Ligands for the nuclear receptor superfamily have at least two mechanisms of action: (a) classical transcriptional regulation of target genes (genomic mechanisms); and (b) non-genomic actions, which are initiated at the cell membrane, which could also impact transcription. Though transcriptional mechanisms are increasingly well understood, membrane-initiated actions of these ligands are incompletely understood. This has led to considerable debate over the physiological relevance of membrane-initiated actions of hormones versus genomic actions of hormones, with genomic actions predominating in the endocrine field. There is good evidence that the membrane-limited actions of hormones, particularly estrogens, involve the rapid activation of kinases and the release of calcium and that these are linked to physiologically relevant scenarios in the brain. We show evidence in this review, that membrane actions of estrogens, which activate these rapid signaling cascades, can also potentiate nuclear transcription in both the central nervous system and in non-neuronal cell lines. We present a theoretical scenario which can be used to understand this phenomenon. These signaling cascades may occur in parallel or in series but subsequently, converge at the modification of transcriptionally relevant molecules such as nuclear receptors and/or coactivators. In addition, other non-cognate hormones or neurotransmitters may also activate cascades to crosstalk with estrogen receptor-mediated transcription, though the relevance of this is less clear. The idea that coupling between membrane-initiated and genomic actions of hormones is a novel idea in neuroendocrinology and provides us with a unified view of hormone action in the central nervous system.

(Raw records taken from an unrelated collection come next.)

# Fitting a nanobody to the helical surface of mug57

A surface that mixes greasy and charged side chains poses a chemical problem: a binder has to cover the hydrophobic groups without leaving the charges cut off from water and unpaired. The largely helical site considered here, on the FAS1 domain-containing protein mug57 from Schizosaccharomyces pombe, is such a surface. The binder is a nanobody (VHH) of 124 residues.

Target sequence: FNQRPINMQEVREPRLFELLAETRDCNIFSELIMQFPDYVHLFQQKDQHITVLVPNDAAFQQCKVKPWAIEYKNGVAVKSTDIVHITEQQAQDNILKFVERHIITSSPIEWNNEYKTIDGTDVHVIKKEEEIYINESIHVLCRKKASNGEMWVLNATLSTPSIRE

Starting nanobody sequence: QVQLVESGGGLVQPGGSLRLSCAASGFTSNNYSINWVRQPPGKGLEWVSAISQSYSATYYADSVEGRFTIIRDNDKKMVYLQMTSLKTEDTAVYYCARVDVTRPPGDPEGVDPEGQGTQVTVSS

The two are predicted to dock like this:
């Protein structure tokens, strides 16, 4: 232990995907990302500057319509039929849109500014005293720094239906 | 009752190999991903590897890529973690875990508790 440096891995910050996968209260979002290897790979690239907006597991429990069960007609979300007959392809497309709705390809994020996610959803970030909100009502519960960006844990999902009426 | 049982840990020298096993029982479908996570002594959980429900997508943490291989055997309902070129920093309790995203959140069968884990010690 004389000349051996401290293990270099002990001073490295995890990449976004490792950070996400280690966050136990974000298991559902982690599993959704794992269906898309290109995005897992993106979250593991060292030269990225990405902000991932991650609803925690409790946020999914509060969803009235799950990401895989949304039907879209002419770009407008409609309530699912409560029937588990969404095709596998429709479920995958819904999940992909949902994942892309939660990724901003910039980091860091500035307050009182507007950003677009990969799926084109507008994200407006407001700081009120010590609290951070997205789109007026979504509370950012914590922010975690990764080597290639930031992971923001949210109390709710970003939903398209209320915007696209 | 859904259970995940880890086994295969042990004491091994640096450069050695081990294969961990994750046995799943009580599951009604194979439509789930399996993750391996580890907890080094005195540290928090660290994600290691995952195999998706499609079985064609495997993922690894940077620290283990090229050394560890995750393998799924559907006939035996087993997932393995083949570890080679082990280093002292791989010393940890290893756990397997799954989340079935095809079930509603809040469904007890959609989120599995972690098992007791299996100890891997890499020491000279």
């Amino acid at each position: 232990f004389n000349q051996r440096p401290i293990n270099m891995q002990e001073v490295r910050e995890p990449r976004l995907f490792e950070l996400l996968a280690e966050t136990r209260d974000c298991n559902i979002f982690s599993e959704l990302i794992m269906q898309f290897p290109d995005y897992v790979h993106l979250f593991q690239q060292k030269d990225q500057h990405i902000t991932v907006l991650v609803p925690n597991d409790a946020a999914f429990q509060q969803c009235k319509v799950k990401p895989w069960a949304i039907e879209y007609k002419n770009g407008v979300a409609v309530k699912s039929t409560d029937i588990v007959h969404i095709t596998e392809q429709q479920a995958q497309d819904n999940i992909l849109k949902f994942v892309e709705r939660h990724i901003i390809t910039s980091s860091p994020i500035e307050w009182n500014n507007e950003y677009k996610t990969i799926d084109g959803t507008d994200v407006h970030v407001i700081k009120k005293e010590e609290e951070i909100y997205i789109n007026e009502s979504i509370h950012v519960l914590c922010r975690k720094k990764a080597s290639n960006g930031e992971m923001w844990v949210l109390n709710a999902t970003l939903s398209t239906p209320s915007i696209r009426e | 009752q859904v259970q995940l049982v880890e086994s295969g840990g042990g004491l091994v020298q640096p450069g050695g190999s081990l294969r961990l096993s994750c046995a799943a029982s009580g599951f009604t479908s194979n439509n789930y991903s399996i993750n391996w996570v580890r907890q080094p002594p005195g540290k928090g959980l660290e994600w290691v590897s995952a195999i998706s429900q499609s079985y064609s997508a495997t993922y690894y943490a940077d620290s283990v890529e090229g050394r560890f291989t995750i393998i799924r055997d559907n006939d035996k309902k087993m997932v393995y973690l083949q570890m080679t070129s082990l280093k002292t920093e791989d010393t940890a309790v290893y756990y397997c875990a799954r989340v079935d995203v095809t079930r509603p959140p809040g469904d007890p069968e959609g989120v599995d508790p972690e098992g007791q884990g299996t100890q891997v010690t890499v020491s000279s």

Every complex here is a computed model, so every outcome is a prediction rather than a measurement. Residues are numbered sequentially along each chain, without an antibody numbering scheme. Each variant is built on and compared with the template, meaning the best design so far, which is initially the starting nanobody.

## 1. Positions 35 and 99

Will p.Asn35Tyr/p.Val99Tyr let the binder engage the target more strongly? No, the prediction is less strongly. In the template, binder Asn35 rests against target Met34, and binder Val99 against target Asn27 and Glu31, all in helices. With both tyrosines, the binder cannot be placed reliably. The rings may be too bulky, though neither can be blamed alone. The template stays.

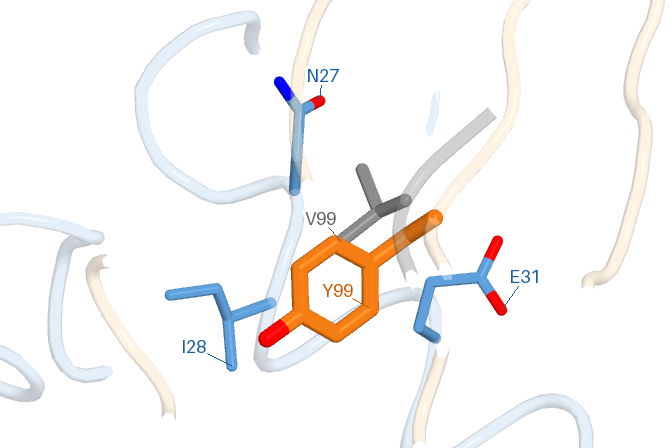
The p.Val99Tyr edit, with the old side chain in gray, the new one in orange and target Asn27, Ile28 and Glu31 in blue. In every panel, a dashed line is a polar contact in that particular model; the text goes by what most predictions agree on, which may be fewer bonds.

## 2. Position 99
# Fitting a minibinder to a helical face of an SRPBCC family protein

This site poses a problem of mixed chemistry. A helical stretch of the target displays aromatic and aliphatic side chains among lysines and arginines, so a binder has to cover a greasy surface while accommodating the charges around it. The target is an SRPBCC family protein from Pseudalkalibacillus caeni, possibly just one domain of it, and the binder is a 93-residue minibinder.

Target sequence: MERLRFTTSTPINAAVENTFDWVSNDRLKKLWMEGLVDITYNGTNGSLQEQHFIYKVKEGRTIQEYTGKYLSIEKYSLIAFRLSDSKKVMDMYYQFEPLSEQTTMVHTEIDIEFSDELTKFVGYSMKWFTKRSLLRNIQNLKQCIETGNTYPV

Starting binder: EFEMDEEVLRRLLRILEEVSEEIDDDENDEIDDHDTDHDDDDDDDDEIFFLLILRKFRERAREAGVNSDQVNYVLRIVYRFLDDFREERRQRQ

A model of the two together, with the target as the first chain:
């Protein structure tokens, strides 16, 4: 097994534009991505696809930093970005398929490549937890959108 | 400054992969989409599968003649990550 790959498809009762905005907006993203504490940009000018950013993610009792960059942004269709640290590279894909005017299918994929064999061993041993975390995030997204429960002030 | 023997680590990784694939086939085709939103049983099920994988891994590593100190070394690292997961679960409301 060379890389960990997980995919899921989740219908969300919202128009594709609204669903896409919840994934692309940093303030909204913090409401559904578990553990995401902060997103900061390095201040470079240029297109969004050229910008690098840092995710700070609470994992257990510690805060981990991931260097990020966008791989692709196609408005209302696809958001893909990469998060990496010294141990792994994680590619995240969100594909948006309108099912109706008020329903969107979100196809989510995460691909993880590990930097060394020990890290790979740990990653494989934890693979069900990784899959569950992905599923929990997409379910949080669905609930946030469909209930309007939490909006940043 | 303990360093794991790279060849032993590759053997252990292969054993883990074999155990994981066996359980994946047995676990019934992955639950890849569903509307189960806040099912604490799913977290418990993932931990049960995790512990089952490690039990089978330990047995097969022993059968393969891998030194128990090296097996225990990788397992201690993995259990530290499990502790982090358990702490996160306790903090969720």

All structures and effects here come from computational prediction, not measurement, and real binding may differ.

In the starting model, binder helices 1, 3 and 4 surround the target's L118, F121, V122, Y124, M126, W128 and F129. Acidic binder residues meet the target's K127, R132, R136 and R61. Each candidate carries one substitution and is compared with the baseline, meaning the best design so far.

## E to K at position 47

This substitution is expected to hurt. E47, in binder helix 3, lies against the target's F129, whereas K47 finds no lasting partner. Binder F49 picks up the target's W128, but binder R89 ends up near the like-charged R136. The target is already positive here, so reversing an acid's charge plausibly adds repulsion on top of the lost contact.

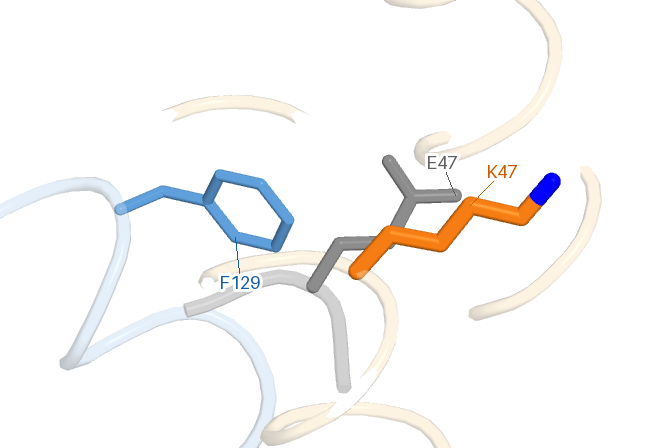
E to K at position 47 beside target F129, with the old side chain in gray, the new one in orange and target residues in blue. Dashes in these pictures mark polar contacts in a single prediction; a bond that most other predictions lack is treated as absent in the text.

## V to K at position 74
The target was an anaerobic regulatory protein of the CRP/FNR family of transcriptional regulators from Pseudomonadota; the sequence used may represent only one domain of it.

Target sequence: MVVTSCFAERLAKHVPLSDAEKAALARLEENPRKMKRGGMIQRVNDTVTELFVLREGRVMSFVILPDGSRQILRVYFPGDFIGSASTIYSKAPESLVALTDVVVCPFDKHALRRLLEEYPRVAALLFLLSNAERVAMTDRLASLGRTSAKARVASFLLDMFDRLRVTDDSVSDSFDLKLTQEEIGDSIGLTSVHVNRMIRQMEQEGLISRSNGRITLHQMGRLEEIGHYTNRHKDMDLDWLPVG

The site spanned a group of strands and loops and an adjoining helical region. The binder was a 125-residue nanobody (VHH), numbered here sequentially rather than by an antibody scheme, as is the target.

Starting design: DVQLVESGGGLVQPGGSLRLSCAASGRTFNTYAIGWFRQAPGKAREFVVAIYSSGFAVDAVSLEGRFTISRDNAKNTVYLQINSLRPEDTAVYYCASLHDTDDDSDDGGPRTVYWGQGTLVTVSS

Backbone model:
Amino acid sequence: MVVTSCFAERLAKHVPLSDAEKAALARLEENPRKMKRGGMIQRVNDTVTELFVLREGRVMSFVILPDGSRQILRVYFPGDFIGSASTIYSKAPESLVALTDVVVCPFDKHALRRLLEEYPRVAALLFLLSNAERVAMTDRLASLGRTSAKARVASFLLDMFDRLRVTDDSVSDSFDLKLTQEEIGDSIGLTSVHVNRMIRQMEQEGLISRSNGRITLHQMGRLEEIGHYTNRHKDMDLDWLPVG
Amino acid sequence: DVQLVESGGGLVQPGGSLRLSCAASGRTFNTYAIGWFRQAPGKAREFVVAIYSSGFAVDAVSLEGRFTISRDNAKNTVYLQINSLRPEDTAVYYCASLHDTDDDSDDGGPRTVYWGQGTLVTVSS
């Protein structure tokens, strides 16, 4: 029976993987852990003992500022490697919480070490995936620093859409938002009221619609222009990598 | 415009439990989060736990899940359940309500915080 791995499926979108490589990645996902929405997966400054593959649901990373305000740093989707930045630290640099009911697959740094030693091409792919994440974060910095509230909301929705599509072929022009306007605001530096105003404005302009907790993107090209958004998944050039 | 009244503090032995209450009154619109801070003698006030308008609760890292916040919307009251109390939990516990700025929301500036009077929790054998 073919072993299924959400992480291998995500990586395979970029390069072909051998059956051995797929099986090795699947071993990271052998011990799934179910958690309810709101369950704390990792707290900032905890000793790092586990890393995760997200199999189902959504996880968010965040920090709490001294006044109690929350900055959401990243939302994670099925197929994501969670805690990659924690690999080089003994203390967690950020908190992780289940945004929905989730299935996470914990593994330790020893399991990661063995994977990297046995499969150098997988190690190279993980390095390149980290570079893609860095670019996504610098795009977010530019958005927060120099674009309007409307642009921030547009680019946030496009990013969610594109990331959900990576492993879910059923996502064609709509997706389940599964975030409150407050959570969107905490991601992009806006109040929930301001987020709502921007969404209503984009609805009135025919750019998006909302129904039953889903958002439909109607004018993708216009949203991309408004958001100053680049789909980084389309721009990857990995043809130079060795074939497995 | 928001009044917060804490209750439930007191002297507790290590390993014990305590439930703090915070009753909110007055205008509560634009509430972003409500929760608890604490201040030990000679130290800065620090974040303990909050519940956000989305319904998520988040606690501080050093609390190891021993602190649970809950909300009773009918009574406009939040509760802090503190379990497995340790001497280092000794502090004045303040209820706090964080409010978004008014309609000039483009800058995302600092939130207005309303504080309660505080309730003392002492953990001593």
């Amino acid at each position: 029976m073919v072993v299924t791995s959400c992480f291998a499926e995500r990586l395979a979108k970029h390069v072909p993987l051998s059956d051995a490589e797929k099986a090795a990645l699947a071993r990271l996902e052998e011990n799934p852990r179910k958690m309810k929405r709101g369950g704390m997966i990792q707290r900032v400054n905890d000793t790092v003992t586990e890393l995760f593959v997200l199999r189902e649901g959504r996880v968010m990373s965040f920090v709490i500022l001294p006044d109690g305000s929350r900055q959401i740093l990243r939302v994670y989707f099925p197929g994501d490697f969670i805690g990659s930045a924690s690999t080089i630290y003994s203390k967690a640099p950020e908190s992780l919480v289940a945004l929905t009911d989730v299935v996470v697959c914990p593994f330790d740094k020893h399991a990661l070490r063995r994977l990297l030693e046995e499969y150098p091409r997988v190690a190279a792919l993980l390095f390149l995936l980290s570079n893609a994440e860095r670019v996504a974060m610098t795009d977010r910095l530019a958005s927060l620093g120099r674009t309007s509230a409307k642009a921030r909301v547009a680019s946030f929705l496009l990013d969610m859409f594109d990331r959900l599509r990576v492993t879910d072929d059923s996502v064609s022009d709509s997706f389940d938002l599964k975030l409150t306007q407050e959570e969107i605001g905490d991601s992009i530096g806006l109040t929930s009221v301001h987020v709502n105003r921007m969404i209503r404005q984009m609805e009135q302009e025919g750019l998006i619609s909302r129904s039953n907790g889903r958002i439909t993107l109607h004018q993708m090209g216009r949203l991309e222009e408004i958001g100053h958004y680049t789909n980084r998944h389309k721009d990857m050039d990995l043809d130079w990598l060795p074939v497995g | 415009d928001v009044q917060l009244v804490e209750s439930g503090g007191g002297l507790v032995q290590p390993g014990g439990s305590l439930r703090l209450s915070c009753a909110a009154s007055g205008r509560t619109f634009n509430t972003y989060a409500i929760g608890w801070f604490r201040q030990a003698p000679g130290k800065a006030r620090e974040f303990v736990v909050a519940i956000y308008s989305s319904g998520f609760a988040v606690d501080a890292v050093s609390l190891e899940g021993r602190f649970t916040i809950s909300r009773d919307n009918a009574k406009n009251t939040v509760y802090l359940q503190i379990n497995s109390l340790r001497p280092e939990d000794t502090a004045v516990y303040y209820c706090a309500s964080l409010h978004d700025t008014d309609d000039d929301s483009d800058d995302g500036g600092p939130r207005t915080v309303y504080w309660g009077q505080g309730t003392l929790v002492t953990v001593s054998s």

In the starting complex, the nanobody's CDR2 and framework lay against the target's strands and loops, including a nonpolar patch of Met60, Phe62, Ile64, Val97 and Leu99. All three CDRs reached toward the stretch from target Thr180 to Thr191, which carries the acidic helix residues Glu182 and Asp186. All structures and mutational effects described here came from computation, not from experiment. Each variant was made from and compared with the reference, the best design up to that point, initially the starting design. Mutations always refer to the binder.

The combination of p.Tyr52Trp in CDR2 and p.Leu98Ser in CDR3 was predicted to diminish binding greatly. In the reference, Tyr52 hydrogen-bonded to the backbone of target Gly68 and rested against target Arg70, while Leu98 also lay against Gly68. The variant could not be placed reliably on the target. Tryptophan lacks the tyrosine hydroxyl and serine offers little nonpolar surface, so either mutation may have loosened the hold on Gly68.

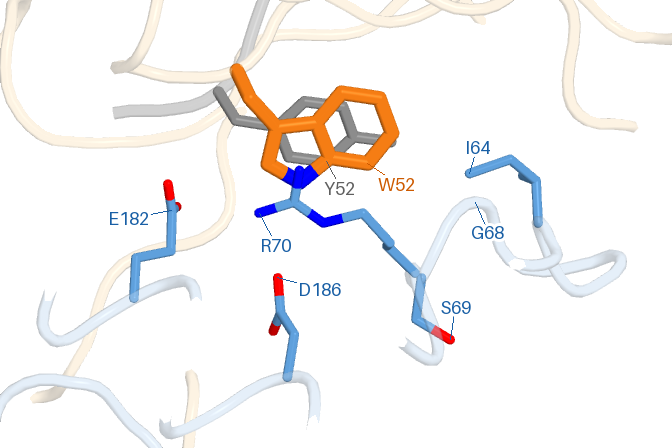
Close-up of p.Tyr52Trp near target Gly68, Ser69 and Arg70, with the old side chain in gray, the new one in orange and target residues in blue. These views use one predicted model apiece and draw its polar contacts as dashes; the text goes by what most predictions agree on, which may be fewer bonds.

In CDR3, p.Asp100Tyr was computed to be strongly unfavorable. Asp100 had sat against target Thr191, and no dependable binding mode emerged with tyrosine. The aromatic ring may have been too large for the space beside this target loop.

Membrane-initiated non-genomic signaling by estrogens in the hypothalamus: cross-talk with glucocorticoids with implications for behavior

The estrogen receptor and glucocorticoid receptor are members of the nuclear receptor superfamily that can signal using both non-genomic and genomic transcriptional modes. Though genomic modes of signaling have been well characterized and several behaviors attributed to this signaling mechanism, the physiological significance of non-genomic modes of signaling has not been well understood. This has partly been due to the controversy regarding the identity of the membrane ER (mER) or membrane GR (mGR) that may mediate rapid, non-genomic signaling and the downstream signaling cascades that may result as a consequence of steroid ligands binding the mER or the mGR. Both estrogens and glucocorticoids exert a number of actions on the hypothalamus, including feedback. This review focuses on the various candidates for the mER or mGR in the hypothalamus and the contribution of non-genomic signaling to classical hypothalamically driven behaviors and changes in neuronal morphology. It also attempts to categorize some of the possible functions of non-genomic signaling at both the cellular level and at the organismal level that are relevant for behavior, including some behaviors that are regulated by both estrogens and glucocorticoids in a potentially synergistic manner. Lastly, it attempts to show that steroid signaling via non-genomic modes may provide the organism with rapid behavioral responses to stimuli.